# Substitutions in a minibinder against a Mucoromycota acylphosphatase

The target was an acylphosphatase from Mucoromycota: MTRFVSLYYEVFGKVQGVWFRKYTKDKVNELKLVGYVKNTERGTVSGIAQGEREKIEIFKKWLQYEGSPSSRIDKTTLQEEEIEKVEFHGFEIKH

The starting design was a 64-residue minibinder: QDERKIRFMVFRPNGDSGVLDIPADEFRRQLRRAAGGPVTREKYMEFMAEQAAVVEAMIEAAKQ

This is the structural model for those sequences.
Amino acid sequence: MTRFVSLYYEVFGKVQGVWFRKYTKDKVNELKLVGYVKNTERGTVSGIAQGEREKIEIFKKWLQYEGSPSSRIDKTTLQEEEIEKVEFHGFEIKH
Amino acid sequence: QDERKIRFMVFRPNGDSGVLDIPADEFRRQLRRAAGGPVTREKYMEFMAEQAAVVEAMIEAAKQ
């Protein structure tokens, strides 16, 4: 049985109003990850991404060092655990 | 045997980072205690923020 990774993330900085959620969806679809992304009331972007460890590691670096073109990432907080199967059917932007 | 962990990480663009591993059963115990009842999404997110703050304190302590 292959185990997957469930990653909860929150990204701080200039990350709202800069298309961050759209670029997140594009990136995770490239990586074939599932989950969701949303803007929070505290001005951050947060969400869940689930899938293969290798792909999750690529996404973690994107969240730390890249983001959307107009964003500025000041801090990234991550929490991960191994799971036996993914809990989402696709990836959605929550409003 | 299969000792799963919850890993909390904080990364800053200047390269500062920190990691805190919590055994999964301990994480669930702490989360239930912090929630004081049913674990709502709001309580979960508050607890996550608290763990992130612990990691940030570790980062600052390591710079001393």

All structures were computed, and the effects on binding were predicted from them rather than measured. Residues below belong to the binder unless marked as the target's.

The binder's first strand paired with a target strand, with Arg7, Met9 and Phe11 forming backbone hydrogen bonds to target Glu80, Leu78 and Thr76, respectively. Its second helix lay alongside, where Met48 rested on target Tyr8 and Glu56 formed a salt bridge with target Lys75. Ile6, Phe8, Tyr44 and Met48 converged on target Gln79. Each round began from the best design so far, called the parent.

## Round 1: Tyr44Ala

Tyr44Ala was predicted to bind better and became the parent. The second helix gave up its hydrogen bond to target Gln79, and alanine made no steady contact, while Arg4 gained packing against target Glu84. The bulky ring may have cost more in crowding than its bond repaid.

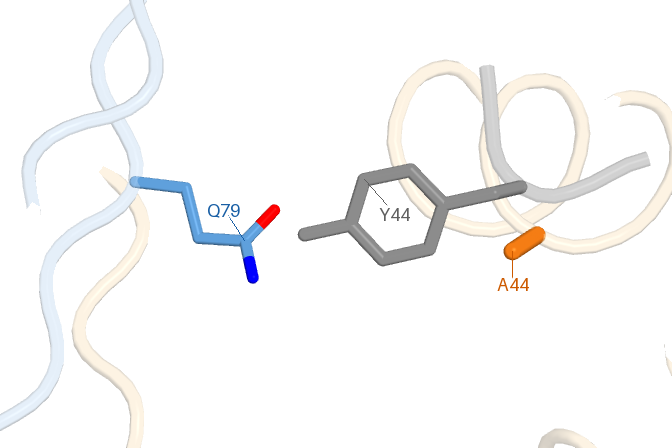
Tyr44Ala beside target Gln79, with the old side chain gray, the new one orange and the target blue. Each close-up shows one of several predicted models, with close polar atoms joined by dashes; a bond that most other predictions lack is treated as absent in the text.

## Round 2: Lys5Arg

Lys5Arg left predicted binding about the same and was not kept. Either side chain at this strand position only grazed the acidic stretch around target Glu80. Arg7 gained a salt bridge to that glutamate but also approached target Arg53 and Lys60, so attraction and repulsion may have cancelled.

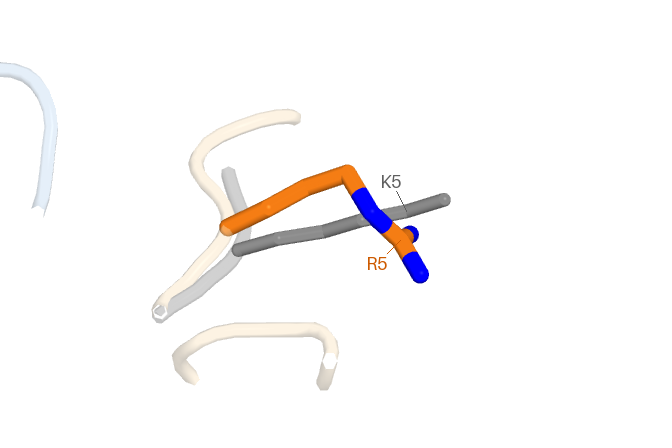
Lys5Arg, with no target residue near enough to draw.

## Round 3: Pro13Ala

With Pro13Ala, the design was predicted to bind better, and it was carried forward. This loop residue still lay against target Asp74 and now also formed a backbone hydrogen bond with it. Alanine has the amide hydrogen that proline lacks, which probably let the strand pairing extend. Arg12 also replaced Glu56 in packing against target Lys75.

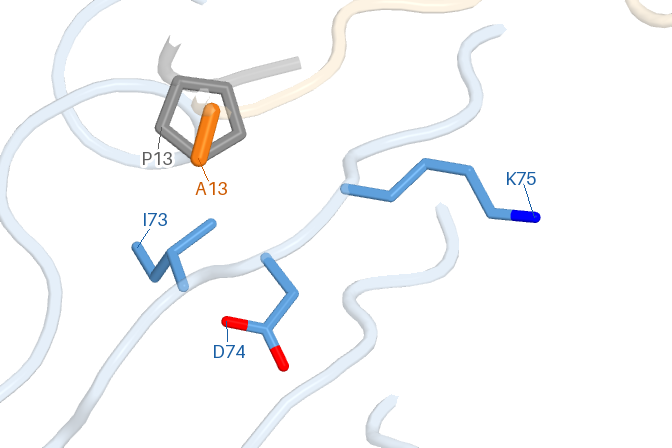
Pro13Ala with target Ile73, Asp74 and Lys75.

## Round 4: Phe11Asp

— What to work on —
Give exactly, and nothing besides, the lines from the one in which "Pro13Ala with target Ile73, Asp74 and Lys75." occurs through the end of the records.

— Answer for the task —
Pro13Ala with target Ile73, Asp74 and Lys75.

## Round 4: Phe11Asp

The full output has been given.